Une cyberattaque a touché la plateforme Parcoursup. Le ministère de l’Enseignement supérieur a annoncé, jeudi 23 avril, que les données personnelles de 705 000 candidats avaient été dérobées lors d’un piratage informatique survenu en octobre 2025.
Cette fuite de données concerne des candidats liés aux sessions Parcoursup 2023 et 2025 dans la région Occitanie. L’incident n’a été signalé aux équipes du ministère qu’au mois de mars 2026, soit plusieurs mois après la cyberattaque.
Dans un communiqué, le ministère précise que plusieurs types d’informations personnelles et scolaires ont été compromis.
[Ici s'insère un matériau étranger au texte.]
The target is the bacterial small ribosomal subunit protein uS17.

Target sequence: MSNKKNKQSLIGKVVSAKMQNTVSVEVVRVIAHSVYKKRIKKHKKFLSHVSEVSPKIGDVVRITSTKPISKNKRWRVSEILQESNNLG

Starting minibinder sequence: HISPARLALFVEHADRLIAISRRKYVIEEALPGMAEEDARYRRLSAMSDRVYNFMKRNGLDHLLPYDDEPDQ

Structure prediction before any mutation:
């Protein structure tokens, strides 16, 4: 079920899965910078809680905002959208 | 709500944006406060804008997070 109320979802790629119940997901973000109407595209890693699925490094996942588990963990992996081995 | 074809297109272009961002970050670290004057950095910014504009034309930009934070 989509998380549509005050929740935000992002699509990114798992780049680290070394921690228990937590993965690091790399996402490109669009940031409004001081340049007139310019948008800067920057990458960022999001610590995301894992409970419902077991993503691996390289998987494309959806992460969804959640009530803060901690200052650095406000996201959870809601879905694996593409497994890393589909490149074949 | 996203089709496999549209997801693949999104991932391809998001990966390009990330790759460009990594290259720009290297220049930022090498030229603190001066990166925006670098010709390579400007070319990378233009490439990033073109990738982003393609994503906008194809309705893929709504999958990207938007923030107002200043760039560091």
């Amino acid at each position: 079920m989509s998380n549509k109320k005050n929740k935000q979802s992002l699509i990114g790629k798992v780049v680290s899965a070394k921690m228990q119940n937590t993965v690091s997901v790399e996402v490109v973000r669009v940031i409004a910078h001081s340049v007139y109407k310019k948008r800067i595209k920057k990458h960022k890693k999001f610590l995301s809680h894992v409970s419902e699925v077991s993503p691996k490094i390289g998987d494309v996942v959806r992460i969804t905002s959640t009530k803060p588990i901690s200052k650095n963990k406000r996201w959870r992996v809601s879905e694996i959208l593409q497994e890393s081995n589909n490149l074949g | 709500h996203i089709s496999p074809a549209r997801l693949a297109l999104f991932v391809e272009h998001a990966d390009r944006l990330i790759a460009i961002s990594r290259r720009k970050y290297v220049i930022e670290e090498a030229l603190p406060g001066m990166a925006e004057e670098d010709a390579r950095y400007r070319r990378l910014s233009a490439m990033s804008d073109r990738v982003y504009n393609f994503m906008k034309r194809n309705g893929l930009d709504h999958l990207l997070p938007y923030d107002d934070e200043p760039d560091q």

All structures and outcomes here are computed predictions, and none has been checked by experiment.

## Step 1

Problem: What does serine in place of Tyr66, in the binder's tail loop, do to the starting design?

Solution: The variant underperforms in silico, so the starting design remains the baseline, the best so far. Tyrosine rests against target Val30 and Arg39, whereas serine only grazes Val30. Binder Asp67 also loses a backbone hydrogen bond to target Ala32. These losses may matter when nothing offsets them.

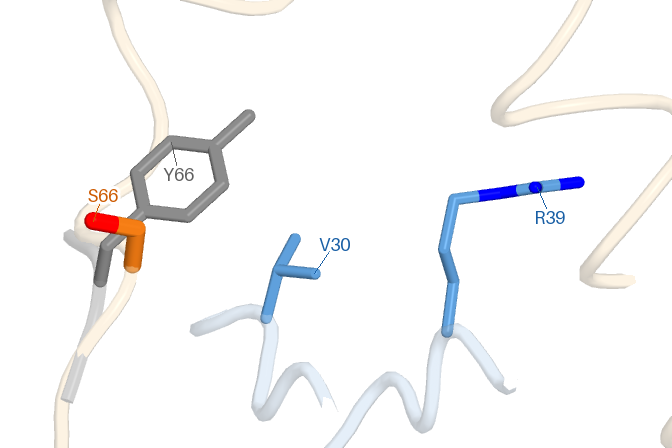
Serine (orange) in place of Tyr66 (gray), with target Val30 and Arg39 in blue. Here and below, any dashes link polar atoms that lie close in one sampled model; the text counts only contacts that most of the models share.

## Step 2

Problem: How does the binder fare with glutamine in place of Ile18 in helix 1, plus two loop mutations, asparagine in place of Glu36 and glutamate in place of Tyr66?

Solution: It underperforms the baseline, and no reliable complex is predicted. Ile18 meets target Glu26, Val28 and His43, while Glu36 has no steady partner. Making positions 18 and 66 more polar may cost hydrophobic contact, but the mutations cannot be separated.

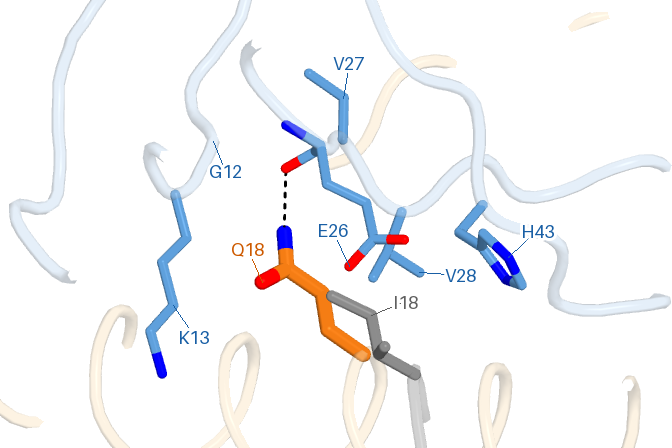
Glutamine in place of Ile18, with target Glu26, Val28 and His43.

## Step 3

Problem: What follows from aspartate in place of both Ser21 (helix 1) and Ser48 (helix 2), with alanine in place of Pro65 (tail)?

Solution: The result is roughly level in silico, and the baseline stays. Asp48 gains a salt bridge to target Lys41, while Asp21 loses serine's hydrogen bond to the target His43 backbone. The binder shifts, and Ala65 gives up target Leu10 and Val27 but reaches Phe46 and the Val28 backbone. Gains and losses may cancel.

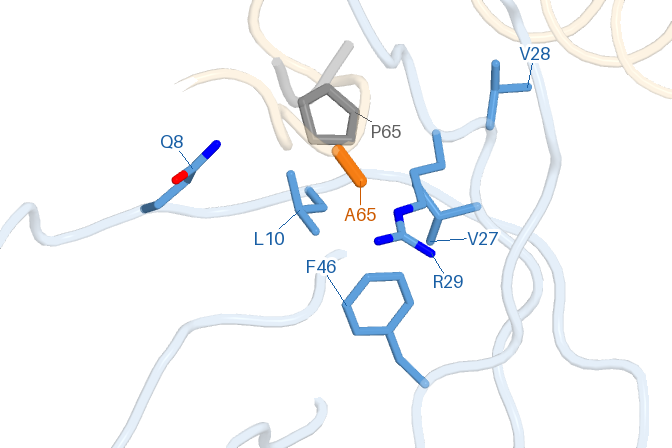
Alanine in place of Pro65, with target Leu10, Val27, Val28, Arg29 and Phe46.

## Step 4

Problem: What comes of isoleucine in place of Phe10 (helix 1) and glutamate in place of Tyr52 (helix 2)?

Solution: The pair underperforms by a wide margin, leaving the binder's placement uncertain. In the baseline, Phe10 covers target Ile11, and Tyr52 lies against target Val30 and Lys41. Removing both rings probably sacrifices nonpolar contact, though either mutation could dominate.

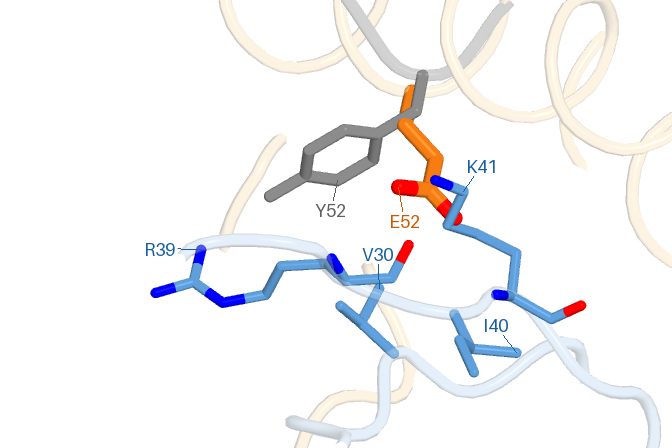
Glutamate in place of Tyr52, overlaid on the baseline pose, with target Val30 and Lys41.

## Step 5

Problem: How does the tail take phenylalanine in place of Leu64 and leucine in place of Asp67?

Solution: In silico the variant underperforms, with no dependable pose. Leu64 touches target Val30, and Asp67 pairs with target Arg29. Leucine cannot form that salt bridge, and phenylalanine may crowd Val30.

Les autorités appellent désormais les usagers concernés à rester vigilants face aux risques d’arnaques ou d’usurpation d’identité.
Une fuite de données Parcoursup concernant 705 000 candidats
Selon les informations communiquées par le ministère, 705 000 candidats ayant utilisé la plateforme Parcoursup ont été touchés par cette fuite de données.
Les candidats concernés sont ceux qui résidaient en Occitanie ou avaient formulé des vœux dans cette région lors des sessions Parcoursup 2023 ou 2025.
La cyberattaque remonte à octobre 2025, mais elle n’a été détectée et signalée aux équipes du ministère que courant mars 2026, soit près de six mois plus tard. L’information a finalement été rendue publique le 23 avril. Les candidats concernés ont été informés individuellement par les autorités.
Quelles données Parcoursup ont été piratées ?
La fuite des données concerne plusieurs catégories d’informations personnelles stockées dans le système. Parmi les données piratées figurent notamment :
- Les noms et prénoms ;
- La nationalité ;
- La date de naissance ;
- L’adresse postale ;
- L’adresse électronique ;
- Les numéros de téléphone.
Mais les pirates ont également eu accès à des informations liées à la scolarité des candidats. Cela inclut par exemple :
- Le statut de boursier ;
- Des éléments sur la scolarité ;
- Le parcours de formation suivi par les candidats.
Pour les candidats mineurs, certaines données concernant leurs responsables légaux ont également été compromises. Il s’agit notamment du lien de parenté et de la catégorie socioprofessionnelle.
Ces informations peuvent être sensibles, car elles permettent parfois de cibler plus facilement certaines personnes dans des tentatives de fraude.
Une cyberattaque rendue possible par un accès interne
D’après les premières informations communiquées par le ministère, la cyberattaque n’est pas liée à une faille directe de la plateforme Parcoursup elle-même.
La fuite de données aurait été rendue possible par l’utilisation frauduleuse d’un compte permettant d’accéder à un module de gestion des données. Cet outil est normalement réservé aux personnels de la région académique Occitanie. Grâce à cet accès, les pirates ont pu consulter et extraire les informations présentes dans le système. Le ministère indique que les équipes techniques ont été immédiatement mobilisées après la découverte de l’incident afin de renforcer les mesures de sécurité et de bloquer les accès concernés. Les données compromises ne sont désormais plus accessibles.
Le ministère saisit la CNIL et dépose plainte
À la suite de cette fuite de données, le ministère de l’Enseignement supérieur a saisi la Commission nationale de l’informatique et des libertés (CNIL), l’autorité chargée de veiller à la protection des données personnelles en France.
Une plainte a également été déposée auprès du parquet de Paris afin d’ouvrir une enquête sur cette cyberattaque.
Dans ce type de situation, les autorités doivent informer les personnes concernées et mettre en place des mesures pour limiter les risques liés à la diffusion des données.
Parcoursup : les candidats appelés à la vigilance
Même si la faille a été corrigée, les autorités invitent les candidats concernés à faire preuve de vigilance dans les prochaines semaines.
Une fuite de données personnelles peut en effet être exploitée par des fraudeurs pour mener différentes attaques, notamment :
- Des tentatives de phishing (hameçonnage) ;
- Des escroqueries en ligne ;
- Des tentatives d’usurpation d’identité.
Concrètement, les candidats doivent rester prudents face aux e-mails, messages ou appels qui demanderaient des informations personnelles.
Il est conseillé de ne jamais transmettre de données sensibles et de vérifier systématiquement l’identité de l’expéditeur avant de cliquer sur un lien ou de répondre à un message.